Acontece que a Microsoft já tinha deixado claro em 2024, não importa se um game é um sucesso ou um fracasso, cinco anos em desenvolvimento é tempo demais; o mesmo tratamento foi dado à Blizzard, e seu histórico de consumir quase uma década para produzir uma mísera demo, projeto esse que acabou cancelado e convertido em Overwatch. E se você não pode confiar nem mesmo nas promessas de Spencer, um executivo de alto escalão…
O Xbox Game Pass, embora defendido com unhas e dentes pelo chefe da Xbox Gaming como “lucrativo”, é reconhecido, inclusive pela própria Microsoft, como prejudicial à indústria por canibalizar vendas de games; a maioria dos desenvolvedores prefere o modelo da Sony com a PS+, que salvo raríssimas exceções, não disponibiliza jogos em seus planos de assinatura no dia do lançamento. Os desenvolvidos internamente só entram no catálogo bem depois, e third parties podem escolher não aderir a ele por completo.
A divisão Xbox anunciou uma nova geração de consoles dedicados para os próximos anos, onde a parceria com a AMD será mantida, mas, ao mesmo tempo, a campanha “Isto é um Xbox” foca em imprimir na mente dos consumidores que eles podem jogar os games de seu ecossistema onde quiserem, seja um desktop, laptop, PC portátil, ou headset de Realidade Mista localmente, em smartphones, tablets, e TVs via nuvem, e até mesmo em consoles rivais.
A Sony levou muito tempo para liberar seus títulos first party ao Windows, e agora vai até mesmo distribuir Helldivers 2 no Xbox para vender mais (a linha NFL The Show não conta, por força do contrato com a liga de beisebol), mas no que depender da desenvolvedora Arrowhead, ele nunca entrará no Game Pass, da mesma forma que ele não foi incluído em nenhum dos planos do PS+, e não deverá ser.

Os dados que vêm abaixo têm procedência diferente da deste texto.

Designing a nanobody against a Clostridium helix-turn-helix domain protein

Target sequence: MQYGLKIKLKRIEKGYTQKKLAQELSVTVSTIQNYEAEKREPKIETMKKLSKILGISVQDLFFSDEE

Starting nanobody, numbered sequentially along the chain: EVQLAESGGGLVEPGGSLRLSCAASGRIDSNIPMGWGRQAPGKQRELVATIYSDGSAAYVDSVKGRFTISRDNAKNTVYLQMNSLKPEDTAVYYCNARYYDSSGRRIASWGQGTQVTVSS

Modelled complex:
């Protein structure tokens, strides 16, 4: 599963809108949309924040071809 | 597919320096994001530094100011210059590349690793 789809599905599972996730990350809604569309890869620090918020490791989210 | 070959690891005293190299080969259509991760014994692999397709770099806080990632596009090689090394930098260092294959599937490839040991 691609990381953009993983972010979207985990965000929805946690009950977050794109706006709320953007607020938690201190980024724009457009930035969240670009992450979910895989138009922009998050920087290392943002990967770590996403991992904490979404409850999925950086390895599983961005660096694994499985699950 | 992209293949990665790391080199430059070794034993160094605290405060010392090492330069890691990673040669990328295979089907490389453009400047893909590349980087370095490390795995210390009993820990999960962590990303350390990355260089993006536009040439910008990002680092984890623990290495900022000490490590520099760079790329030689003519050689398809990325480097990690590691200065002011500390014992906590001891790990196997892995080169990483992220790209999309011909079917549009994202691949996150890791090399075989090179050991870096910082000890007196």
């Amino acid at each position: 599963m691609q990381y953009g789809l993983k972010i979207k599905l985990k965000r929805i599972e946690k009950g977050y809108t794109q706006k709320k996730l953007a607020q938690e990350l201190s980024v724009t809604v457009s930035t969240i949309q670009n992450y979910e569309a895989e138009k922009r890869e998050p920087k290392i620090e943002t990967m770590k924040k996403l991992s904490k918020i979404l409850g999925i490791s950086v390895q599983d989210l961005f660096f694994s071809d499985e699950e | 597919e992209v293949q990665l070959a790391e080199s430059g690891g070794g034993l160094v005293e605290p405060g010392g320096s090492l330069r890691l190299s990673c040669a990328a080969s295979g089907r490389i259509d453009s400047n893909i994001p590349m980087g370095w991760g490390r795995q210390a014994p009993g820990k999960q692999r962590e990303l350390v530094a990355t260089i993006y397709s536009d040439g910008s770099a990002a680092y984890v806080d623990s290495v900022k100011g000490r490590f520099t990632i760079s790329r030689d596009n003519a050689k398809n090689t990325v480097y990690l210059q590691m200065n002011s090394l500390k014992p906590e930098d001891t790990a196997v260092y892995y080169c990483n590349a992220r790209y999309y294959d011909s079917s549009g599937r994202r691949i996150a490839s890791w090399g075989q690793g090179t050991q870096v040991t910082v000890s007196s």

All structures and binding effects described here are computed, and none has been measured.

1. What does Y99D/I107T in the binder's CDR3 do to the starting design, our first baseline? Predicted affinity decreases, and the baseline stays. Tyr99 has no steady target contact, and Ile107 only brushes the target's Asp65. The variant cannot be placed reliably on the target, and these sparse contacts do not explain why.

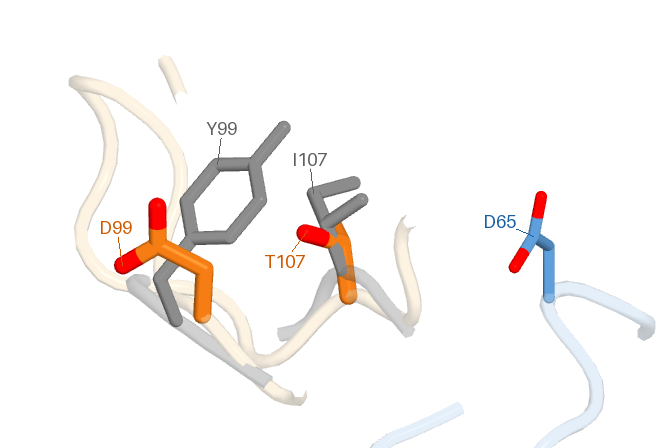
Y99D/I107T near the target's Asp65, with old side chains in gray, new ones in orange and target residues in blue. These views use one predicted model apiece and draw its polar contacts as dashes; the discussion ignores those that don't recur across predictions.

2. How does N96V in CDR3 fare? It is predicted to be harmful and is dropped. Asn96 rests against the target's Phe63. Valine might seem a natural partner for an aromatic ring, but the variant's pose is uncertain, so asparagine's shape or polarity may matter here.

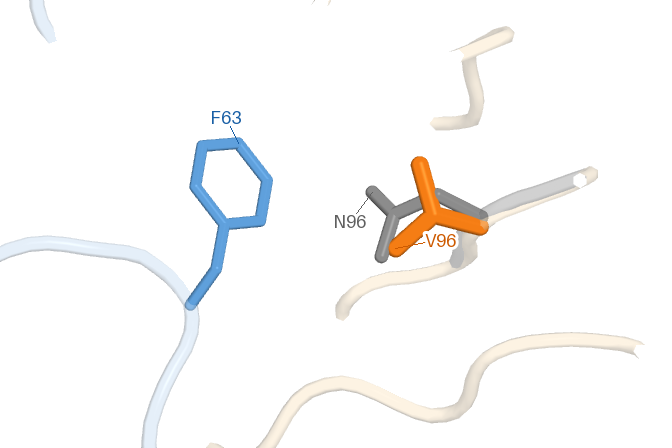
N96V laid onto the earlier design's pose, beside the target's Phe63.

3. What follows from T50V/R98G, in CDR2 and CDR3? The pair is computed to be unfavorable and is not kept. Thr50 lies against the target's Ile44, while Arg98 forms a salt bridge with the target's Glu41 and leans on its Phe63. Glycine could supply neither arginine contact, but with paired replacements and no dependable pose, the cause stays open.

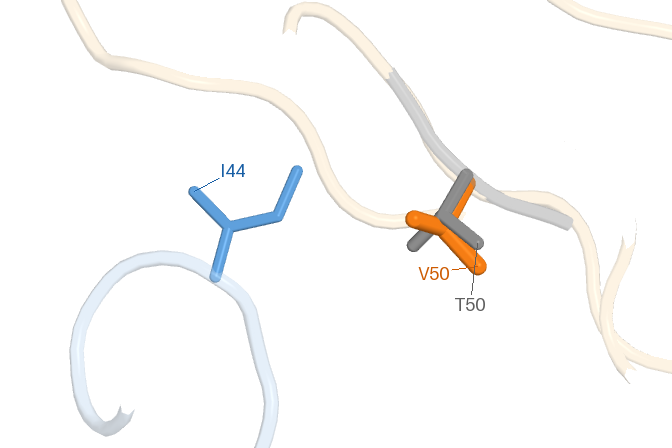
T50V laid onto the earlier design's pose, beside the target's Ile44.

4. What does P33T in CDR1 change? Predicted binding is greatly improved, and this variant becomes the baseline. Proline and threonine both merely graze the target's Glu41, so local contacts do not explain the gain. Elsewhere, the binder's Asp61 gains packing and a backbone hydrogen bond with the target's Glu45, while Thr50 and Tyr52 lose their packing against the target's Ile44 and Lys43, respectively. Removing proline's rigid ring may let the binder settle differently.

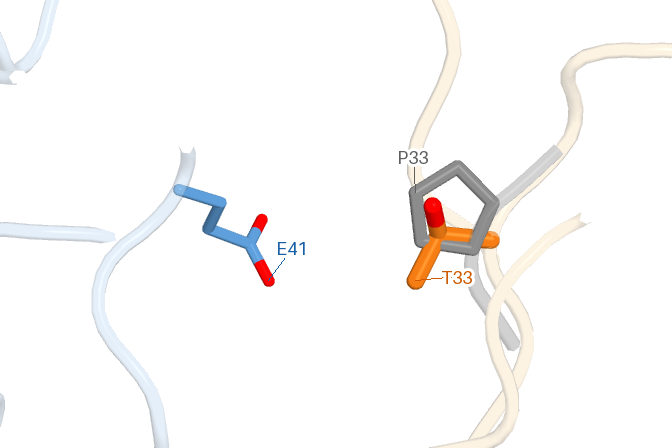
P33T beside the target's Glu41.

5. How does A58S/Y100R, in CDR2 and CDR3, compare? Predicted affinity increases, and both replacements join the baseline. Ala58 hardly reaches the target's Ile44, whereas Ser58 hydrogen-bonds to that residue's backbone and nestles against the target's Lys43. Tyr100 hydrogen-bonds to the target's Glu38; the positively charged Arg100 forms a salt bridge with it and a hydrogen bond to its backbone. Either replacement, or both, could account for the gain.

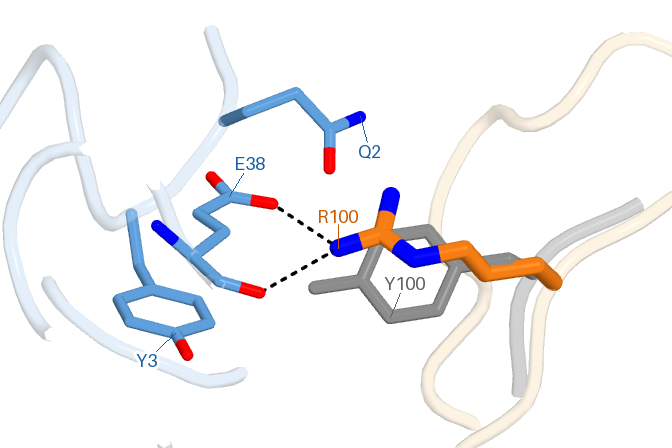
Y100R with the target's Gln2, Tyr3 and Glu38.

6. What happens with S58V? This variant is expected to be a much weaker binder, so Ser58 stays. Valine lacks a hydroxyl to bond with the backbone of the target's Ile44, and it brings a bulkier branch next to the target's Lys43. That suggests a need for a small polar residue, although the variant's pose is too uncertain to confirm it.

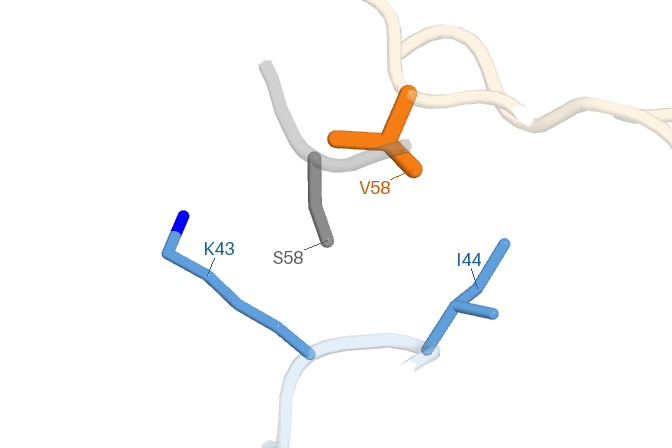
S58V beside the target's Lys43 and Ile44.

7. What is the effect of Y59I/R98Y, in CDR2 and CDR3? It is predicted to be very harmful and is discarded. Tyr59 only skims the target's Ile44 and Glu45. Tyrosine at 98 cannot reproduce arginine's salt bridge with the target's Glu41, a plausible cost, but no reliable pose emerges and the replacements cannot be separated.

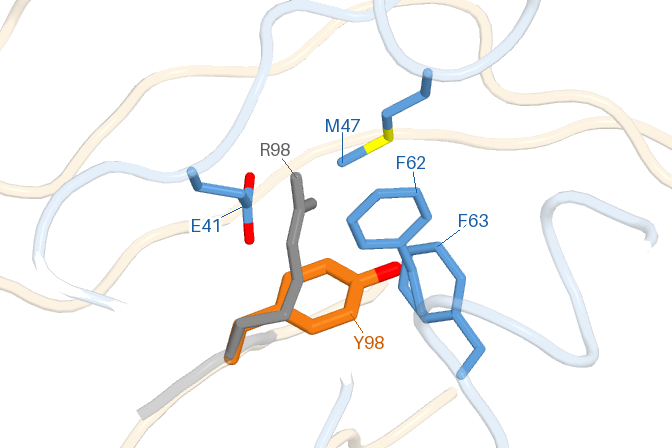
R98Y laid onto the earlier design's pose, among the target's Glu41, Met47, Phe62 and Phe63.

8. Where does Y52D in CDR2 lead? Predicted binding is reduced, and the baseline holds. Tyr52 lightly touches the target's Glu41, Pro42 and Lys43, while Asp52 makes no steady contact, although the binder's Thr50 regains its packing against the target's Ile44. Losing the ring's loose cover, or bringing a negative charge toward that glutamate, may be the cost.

Ainda que uma próxima geração de consoles esteja a caminho, Game Pass permite ao Xbox estar presente em hardware de outras empresas (Crédito: Divulgação/ASUS/Microsoft)
O outro problema inerente ao Game Pass é a falácia do “dinheiro infinito”: os devs veem o programa como deficitário, a conta não fecha porque ele não estimula os gamers o suficiente para comprar jogos, e se estúdios não estão tendo muito retorno ao colocar seus títulos no catálogo do plano de assinatura, o mesmo deve valer para a Microsoft.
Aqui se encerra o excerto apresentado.